Una de las dos formas es reducir el gasto público. Idealmente esa reducción neta (reducción bruta - aumento en sectores como salud, seguridad y energía) debería ser de al menos 2,5 puntos del PIB ($50 billones). Las formas de conseguir ese espacio incluyen medidas como el cierre del subsidio al precio del diésel, la fusión de algunos ministerios, el fin de muchas de las OPS (Órdenes de Prestación de Servicios), límites a la remuneración de las juntas directivas públicas, el uso de fondos que hoy tienen algunos ministerios y la focalización de los subsidios a los servicios públicos, entre otras.
Esto tendría un efecto virtuoso. No sería solamente el impacto directo sobre las finanzas públicas de la reducción, sino, por un lado, la caída de la prima de riesgo país que disminuye el costo del fondeo y extiende el recorte de gasto y, por el otro, el efecto positivo sobre el crecimiento económico que le atribuyen hallazgos de la literatura (Alesina, Favero y Giavazzi, 2019) a los ajustes fiscales que vienen mayoritariamente vía gasto.
Pero ese recorte no es suficiente. Se necesita un aumento por el lado de los ingresos tributarios en al menos 1% del PIB ($20 billones). Este es un punto complejo porque cargar más a los asalariados y a las empresas va justo contra el crecimiento de la actividad privada. Por ello, debemos volver a llevar la discusión impositiva hacia el IVA, donde hay un potencial de hasta 2,5% del PIB. En este caso, si bien hay elementos evidentes (gravar los juegos de azar virtuales) también debe avanzarse en la generalización de gran parte de los bienes y servicios a la tarifa del 19%. Esto se puede compensar a través de la devolución a los hogares de bajos ingresos con tecnologías que hoy ya existen en el sector financiero (esto debería aplicarse incluso si no se da la generalización como elemento de mayor equidad).

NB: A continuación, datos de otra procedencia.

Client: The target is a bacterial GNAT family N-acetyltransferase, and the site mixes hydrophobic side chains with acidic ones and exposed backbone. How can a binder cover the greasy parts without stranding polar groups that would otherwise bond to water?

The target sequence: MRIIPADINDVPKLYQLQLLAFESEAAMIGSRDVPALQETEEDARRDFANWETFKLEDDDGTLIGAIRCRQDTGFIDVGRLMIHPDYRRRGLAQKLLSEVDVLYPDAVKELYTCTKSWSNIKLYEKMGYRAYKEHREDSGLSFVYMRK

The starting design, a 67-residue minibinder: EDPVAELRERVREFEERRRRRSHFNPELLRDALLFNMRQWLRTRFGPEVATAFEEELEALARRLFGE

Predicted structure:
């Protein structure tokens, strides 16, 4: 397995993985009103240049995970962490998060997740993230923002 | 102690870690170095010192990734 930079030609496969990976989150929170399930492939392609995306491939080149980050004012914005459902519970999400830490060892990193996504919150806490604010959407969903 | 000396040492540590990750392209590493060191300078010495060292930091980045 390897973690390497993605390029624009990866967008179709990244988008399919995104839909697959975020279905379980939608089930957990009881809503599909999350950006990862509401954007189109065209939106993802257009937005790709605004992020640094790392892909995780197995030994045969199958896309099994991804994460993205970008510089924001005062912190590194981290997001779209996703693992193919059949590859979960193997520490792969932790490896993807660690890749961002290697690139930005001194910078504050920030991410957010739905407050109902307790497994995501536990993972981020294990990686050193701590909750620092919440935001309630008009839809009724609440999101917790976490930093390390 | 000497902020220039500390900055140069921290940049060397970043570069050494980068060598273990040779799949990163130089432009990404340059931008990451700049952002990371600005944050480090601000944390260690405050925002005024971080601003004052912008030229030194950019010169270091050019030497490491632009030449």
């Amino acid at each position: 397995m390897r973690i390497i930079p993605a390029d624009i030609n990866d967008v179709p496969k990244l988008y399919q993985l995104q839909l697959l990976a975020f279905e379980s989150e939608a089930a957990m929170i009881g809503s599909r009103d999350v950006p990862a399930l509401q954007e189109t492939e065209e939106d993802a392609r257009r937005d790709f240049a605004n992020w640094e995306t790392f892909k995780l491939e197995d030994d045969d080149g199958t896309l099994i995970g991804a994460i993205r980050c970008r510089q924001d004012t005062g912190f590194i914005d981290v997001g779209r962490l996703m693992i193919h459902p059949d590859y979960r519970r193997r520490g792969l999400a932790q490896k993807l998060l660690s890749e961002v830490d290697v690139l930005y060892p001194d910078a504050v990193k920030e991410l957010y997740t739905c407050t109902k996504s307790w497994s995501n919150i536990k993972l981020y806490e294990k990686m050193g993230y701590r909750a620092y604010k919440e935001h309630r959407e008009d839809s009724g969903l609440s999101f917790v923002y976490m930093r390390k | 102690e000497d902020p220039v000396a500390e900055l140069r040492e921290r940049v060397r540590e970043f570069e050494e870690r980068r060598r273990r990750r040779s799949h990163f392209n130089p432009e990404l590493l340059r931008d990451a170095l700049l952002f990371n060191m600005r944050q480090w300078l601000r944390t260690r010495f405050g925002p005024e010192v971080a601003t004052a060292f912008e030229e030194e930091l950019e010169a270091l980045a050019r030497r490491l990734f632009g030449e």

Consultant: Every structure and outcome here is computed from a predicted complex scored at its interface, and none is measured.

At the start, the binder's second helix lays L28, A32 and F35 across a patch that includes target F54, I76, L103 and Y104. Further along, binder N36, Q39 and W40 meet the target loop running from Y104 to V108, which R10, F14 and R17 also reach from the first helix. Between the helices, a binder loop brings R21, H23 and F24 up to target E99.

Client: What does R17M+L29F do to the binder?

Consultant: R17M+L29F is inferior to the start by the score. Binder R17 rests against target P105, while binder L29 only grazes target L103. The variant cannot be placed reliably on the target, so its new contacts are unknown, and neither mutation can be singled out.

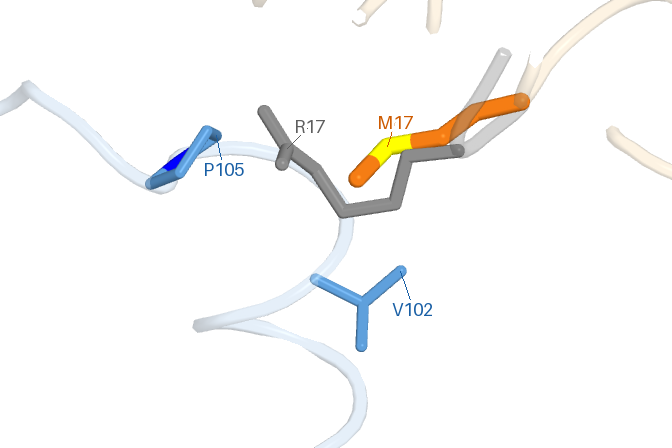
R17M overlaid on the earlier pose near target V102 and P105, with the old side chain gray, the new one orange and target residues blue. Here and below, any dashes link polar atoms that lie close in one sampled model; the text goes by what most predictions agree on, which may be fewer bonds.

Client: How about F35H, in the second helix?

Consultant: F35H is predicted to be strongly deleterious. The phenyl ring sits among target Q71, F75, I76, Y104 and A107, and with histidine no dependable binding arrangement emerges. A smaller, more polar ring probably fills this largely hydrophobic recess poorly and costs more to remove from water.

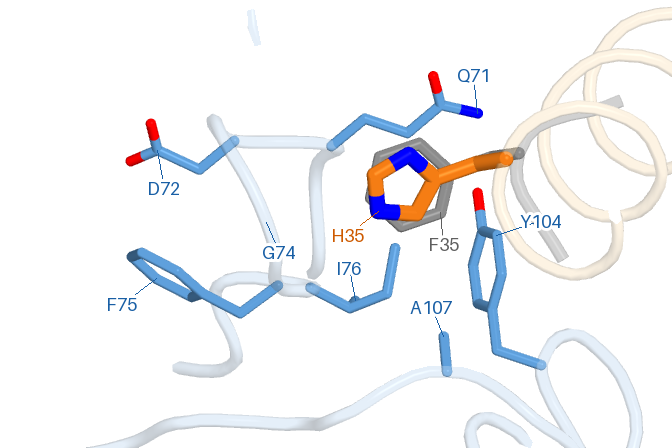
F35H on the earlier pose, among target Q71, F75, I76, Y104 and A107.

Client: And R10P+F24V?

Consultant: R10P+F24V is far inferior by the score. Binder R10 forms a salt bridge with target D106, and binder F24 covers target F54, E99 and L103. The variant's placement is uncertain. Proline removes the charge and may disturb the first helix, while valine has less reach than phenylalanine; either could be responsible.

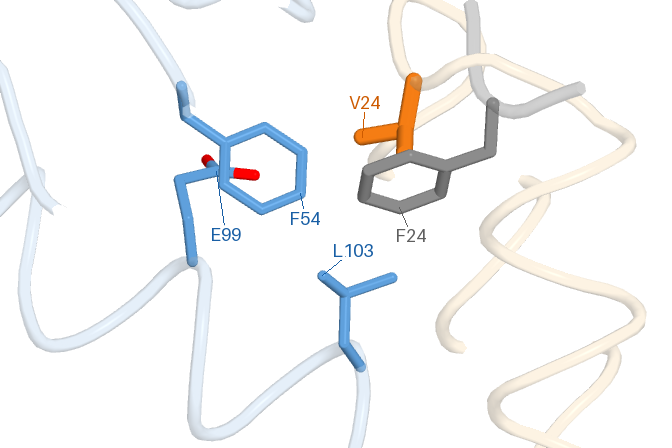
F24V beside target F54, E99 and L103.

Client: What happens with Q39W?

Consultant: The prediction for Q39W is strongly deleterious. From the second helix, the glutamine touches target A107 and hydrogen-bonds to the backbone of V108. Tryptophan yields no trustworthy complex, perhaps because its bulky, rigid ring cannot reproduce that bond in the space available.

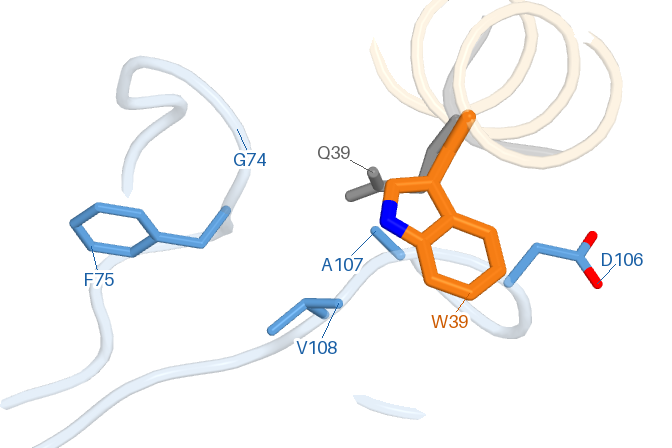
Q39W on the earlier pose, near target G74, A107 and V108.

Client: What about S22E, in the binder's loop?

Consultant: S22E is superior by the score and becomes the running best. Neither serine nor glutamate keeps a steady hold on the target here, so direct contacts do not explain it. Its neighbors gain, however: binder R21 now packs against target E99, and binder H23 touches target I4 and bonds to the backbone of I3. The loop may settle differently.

La tarea es compleja. La buena noticia es que al ministerio llegan funcionarios con capacidad probada en materia técnica y política. Ellos deberán tener en cuenta que la secuencialidad es importante. Primero debe hacerse la reducción de gasto para luego tener la viabilidad política y ante la población de gravar más a las personas y a las empresas. No hay duda, para lograr el milagro, lo primero por hacer es el ajuste fiscal.